Chan agreed that no one party gets all the blame for Yellow's collapse but Zollars and his management team deserve some credit because his merger destroyed the company's core competitive advantages and the shareholder's value.

According to Chan, subsequent administrations also bear responsibility for the situation after Zollars. He noted that these administrations failed to effectively implement multiple changes aimed at integrating the acquired companies under Yellow's leadership. Moreover, they didn't effectively work with the union nor did they anticipate a change in rhetoric and leadership style that would be brought on by Teamsters General Secretary Sean O'Brien.

Atkins told IBT the downfall of Yellow was a long time coming but happened relatively quickly. In May, the company said that it was advancing in its efforts to execute a turnaround through the implementation of its One Yellow plan, which, in his opinion, had the potential to succeed. Then, in June and July, Yellow said it was running out of cash and couldn't make a deal with the Teamsters that would allow it to get another loan. Next, news emerged Yellow had lost up to 80% of its business and that it would soon be liquidating.

In 2020, the company received a $700 million loan from the federal government under a federal coronavirus pandemic relief program placed the company under partial ownership by U.S. taxpayers. In 2021 and 2022, Chan said, Yellow was doing relatively well in what was a peak earnings environment for the transportation industry. Nevertheless, the age of its fleet and its debt servicing kept it from keeping up with its competitors.
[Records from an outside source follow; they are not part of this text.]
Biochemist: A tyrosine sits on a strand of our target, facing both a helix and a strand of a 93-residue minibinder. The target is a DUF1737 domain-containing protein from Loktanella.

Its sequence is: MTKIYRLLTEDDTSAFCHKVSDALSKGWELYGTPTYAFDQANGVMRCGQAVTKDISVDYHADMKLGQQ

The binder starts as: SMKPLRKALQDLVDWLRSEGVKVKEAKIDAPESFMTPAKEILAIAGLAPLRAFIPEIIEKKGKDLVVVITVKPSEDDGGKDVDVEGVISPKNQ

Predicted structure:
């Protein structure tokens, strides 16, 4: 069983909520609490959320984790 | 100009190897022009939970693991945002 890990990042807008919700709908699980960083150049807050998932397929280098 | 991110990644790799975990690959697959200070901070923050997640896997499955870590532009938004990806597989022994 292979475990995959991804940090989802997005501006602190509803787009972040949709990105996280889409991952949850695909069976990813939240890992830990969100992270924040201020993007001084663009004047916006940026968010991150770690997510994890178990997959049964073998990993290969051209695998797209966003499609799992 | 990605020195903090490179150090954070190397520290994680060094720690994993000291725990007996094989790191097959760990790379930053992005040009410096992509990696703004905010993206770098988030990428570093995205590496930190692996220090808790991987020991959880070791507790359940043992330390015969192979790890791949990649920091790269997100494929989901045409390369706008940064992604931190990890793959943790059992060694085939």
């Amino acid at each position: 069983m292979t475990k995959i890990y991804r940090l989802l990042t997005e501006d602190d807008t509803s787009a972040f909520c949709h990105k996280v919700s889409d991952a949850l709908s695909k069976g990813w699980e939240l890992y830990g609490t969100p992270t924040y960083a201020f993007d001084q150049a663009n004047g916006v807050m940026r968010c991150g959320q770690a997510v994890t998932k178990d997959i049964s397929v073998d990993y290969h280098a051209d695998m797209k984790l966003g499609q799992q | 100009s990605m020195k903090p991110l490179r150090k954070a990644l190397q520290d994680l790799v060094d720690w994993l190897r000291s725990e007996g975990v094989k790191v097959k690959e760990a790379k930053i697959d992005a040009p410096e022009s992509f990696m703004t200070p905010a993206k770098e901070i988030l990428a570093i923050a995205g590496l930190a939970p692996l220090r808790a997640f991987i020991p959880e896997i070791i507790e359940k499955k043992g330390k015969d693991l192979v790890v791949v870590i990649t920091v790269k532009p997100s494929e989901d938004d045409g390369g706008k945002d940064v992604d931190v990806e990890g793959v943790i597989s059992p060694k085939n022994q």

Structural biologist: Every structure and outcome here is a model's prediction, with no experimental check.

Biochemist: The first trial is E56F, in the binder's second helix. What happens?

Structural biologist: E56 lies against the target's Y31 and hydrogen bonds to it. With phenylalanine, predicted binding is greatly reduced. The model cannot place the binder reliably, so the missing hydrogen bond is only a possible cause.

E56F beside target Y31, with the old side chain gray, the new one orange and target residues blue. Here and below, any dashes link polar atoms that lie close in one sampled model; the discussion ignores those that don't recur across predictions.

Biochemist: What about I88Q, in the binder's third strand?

Chan said he did not blame the Teamsters for saying enough is enough. The union made repeated concessions to the company in the past which they were told would be temporary when Yellow got back in order. The company never made good on those promises. Management, he said, should have worked better with its union and Teamsters leadership.

As for what comes next, both Atkins and Chan closed the door on Yellow somehow getting back into business. While Chapter 11 bankruptcy is not an outright liquidation event like Chapter 7 bankruptcy, Yellow will only exist as a skeleton operation selling what it has of value to satisfy its creditors.

Chan said there is "almost no chance" of a revival as Yellow already closed shop and it would take a tremendous amount of energy, and money, to get it back open and running again.

Atkins and Chan said other truckers will stand to gain as Yellow was one of the largest companies. Atkins told IBT the move will further consolidate the trucking industry. Chan said it will be a "windfall" for others in the LTL space where everyone picks up more freight and can incrementally raise their prices.

Neither Chan nor Atkins were concerned with U.S. taxpayers losing out on the $700 million loan, which gave the US Department of the Treasury an about 30% ownership stake in the company. Chan said the treasury should be made whole as Yellow sells off its real estate — which still retains good value — and its other assets.

"I think there's a temptation to look at a major trucking bankruptcy, especially in a freight trough as a sign that economic conditions are deteriorating but I want to be very clear that this is very much company specific," Chan said. "This is something that has been 20 years coming. It's not an indication that the sky is falling and that we should be concerned about the underlying economy."